Tropical ulcer, also known as tropical phagedenic ulcer, is a chronic necrotizing ulcer of the skin and subcutaneous tissue caused simultaneously by various bacteria, accompanied by pain and malodor, often in the calves, mainly in tropical and subtropical regions.
Fusobacterium, usually Fusobacterium ulcerans, can be isolated from the ulcer and papule in the early stage. Borrelia vincentii or other anaerobic bacteria can also be visible. Other aerobic bacteria such as Staphylococcus aureus can be detected in the advanced ulcer. It is also believed that the disease is caused by a special mycobacterium.

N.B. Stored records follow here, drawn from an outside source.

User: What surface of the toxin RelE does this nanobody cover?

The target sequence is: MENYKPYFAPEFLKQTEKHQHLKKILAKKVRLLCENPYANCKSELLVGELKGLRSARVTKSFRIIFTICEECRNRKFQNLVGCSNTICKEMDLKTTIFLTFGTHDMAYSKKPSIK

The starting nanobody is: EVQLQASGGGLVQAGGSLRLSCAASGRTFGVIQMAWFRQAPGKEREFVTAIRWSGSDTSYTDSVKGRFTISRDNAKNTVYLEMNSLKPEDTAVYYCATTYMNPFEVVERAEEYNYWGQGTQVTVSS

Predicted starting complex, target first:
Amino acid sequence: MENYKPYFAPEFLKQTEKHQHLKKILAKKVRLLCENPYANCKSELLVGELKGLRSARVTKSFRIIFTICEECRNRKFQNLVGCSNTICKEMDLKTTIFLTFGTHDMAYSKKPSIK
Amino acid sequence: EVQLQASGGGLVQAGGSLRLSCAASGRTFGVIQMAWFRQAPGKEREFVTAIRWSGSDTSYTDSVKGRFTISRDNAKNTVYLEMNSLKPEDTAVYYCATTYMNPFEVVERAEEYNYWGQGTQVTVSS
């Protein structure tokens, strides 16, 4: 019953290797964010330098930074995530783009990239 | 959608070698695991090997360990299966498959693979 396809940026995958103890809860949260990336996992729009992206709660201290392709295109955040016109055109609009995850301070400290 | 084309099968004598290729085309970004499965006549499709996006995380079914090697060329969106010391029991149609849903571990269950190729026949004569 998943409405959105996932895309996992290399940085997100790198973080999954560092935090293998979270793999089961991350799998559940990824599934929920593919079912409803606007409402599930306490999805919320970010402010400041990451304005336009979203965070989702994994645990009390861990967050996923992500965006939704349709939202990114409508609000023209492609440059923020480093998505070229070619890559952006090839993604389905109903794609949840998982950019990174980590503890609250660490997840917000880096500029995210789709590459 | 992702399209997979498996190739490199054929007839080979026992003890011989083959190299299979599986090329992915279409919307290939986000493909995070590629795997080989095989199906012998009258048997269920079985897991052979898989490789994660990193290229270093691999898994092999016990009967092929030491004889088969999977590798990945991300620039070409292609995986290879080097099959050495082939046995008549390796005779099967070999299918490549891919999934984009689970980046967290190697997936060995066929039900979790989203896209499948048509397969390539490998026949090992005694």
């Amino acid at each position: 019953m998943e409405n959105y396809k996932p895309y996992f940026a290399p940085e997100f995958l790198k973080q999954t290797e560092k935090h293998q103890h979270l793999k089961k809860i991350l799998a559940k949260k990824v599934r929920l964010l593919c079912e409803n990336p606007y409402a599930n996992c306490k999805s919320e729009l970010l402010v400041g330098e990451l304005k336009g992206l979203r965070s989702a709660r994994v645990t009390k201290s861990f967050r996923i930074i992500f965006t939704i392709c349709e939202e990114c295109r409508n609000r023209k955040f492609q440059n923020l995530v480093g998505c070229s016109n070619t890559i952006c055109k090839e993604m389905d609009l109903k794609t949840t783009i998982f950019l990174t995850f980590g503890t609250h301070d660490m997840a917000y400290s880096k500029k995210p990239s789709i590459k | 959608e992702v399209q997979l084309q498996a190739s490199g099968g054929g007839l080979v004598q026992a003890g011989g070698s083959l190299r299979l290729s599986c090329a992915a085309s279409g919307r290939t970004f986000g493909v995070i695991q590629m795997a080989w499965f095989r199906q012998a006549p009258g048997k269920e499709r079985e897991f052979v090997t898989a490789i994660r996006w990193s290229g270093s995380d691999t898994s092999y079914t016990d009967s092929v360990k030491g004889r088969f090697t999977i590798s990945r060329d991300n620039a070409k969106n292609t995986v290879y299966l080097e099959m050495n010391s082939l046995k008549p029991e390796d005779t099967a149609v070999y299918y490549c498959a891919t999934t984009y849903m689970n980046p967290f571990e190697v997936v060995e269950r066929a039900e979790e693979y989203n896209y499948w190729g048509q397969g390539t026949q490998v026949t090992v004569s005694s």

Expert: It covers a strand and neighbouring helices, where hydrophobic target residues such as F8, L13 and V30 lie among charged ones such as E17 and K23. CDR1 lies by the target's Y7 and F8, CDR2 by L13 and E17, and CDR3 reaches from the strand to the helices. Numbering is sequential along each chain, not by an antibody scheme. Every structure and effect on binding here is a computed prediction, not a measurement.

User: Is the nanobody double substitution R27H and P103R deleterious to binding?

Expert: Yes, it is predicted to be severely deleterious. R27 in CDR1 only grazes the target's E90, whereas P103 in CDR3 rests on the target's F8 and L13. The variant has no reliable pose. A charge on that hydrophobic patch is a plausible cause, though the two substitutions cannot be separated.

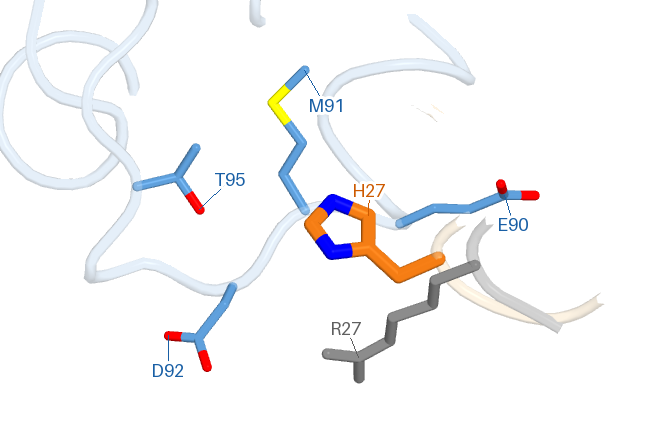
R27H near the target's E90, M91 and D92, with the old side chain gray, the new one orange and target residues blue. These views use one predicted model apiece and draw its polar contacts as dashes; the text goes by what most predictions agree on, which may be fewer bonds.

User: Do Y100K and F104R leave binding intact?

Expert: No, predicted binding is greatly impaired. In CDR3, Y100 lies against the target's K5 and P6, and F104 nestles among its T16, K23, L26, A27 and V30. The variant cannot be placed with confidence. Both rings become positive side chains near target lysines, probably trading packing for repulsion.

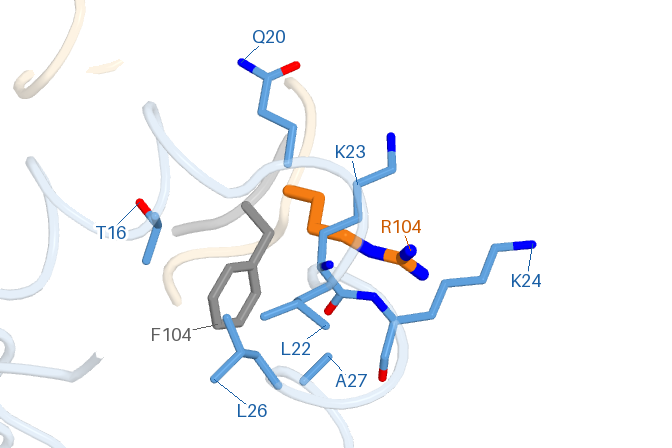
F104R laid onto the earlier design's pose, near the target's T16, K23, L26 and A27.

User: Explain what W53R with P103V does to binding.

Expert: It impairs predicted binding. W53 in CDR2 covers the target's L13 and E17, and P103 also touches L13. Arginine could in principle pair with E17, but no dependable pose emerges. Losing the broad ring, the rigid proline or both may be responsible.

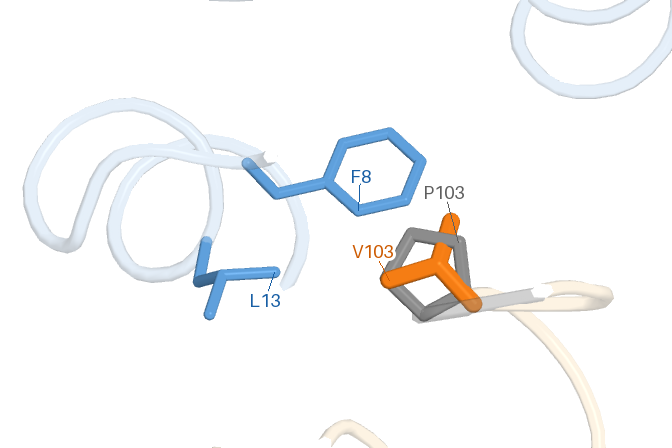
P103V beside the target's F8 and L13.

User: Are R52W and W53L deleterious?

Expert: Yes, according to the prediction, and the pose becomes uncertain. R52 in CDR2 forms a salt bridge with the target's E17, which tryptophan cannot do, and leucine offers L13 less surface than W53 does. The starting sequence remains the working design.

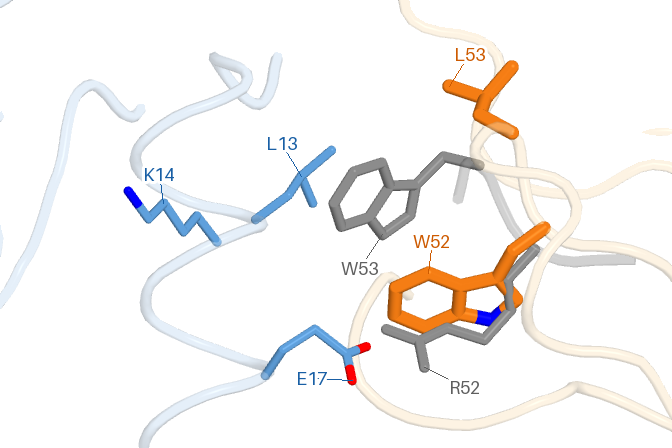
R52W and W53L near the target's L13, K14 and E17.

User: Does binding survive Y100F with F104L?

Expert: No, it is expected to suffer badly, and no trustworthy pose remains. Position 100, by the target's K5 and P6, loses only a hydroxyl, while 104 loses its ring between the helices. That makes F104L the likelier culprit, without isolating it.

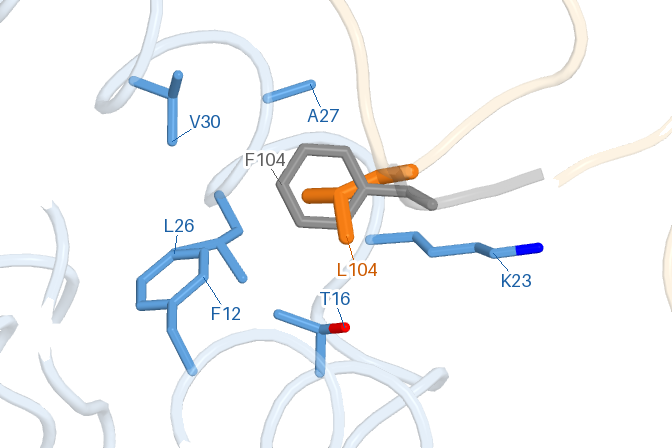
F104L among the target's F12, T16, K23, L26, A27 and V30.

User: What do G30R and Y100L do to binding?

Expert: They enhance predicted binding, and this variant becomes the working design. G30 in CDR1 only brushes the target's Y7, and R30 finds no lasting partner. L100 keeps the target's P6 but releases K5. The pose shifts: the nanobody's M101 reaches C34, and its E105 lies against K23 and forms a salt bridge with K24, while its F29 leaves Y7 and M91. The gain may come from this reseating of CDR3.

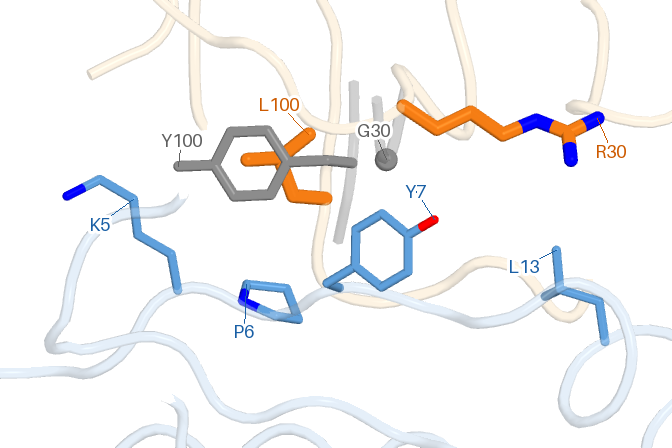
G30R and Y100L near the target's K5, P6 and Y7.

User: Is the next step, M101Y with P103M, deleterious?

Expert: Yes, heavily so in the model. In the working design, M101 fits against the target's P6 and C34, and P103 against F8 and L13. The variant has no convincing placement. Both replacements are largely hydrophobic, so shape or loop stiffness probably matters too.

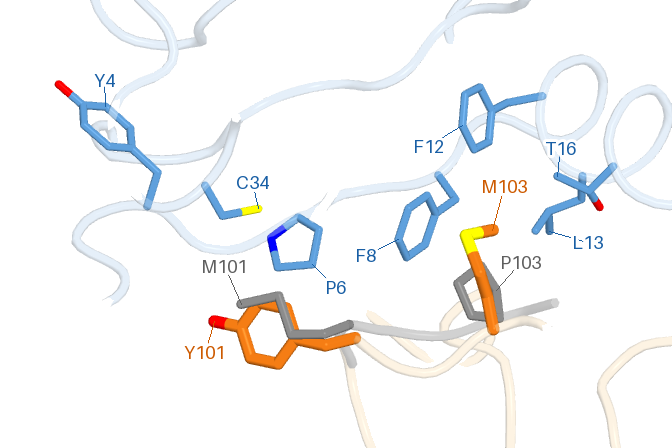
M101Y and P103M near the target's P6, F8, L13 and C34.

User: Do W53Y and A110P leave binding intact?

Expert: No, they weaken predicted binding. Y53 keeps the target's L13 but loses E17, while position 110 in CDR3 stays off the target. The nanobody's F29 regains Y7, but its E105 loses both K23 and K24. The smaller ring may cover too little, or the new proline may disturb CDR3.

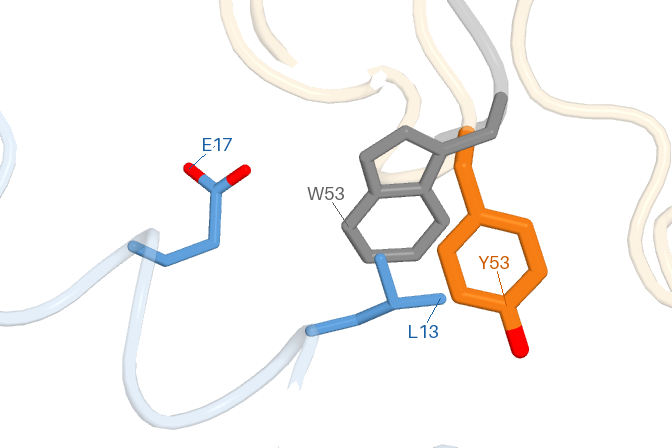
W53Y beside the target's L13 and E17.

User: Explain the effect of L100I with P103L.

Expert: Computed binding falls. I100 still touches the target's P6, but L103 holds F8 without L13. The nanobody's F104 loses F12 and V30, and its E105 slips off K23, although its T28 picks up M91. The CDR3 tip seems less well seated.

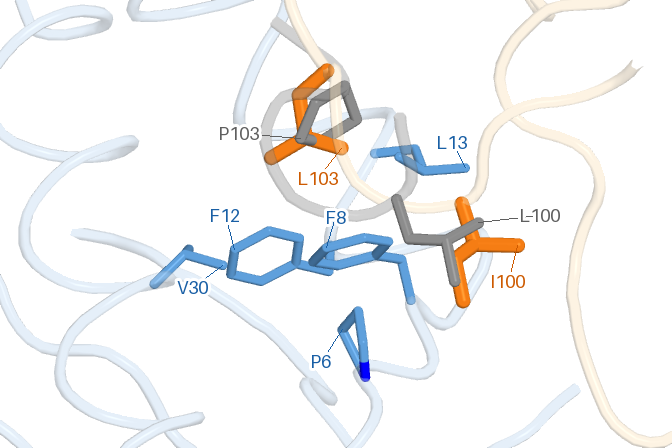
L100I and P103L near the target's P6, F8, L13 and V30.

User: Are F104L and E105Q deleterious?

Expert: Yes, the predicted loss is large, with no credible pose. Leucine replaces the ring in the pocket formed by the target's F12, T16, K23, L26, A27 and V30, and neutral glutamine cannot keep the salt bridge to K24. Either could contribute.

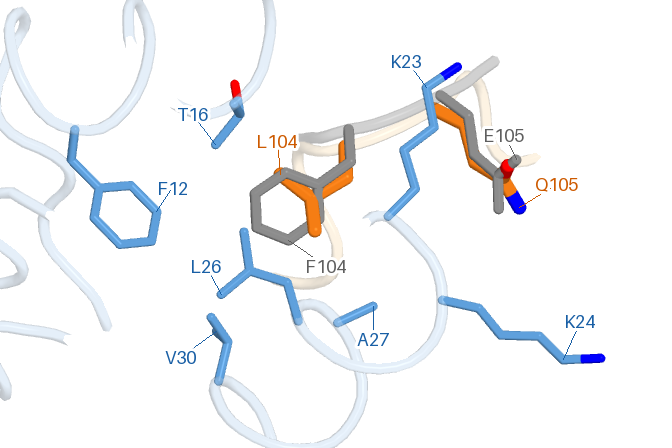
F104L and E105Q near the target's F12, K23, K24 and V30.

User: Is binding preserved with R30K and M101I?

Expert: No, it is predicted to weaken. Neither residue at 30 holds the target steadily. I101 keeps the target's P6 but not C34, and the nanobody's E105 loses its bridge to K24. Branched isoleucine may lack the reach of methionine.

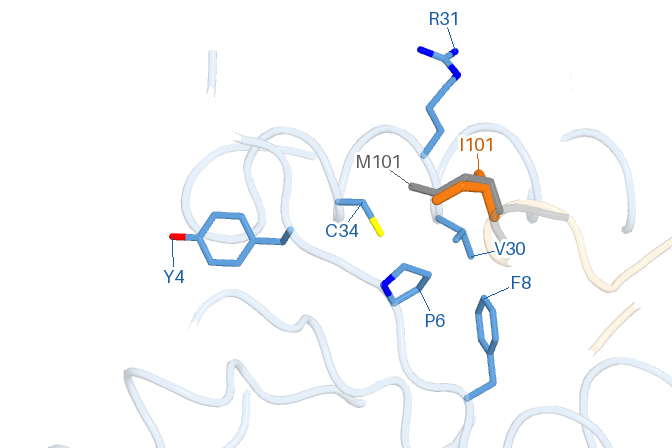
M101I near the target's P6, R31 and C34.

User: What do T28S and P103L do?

Trauma, malnutrition such as protein deficiency and hypovitaminosis A, anemia, certain chronic diseases, and poor sanitation are the predisposing factors for this disease. The disease has a high incidence in soldiers fighting in the tropical jungles.
Signs and Symptoms
Most ulcers occur in the areas susceptible to trauma, scratches, stab wounds, or insect bites, are more common in calves, feet, and forearms, especially in the lower third of the calves. A small papule or blood blister occurs on the normal skin, evolving quickly into a sharp edged, 2 - 6cm or more in diameter, round or oval ulcer after rupture, with blueish red edges, with mild infiltration, with a cyathiform base covered firmly by greenish gray membrane, with malodorous exudates under the membrane. In the late stage, the muscles, tendons, and bones underneath the membrane may be destroyed. The disease evolves into a chronic disease in several weeks or months, and the ulcer surfaces are pale, fibrotic, and painless. Due to the poor basic nutritional status of patients, the skin lesions heal very slowly, leaving scars after healing. Common complications are erysipelas, lymphangitis, lymphadenitis, and gangrene. In some patients, the ulcer is unhealed in many months, and hyperplasia in the edges is present, eventually progressing to squamous cell carcinoma. In severe cases, the continuous progression of the condition may lead to death.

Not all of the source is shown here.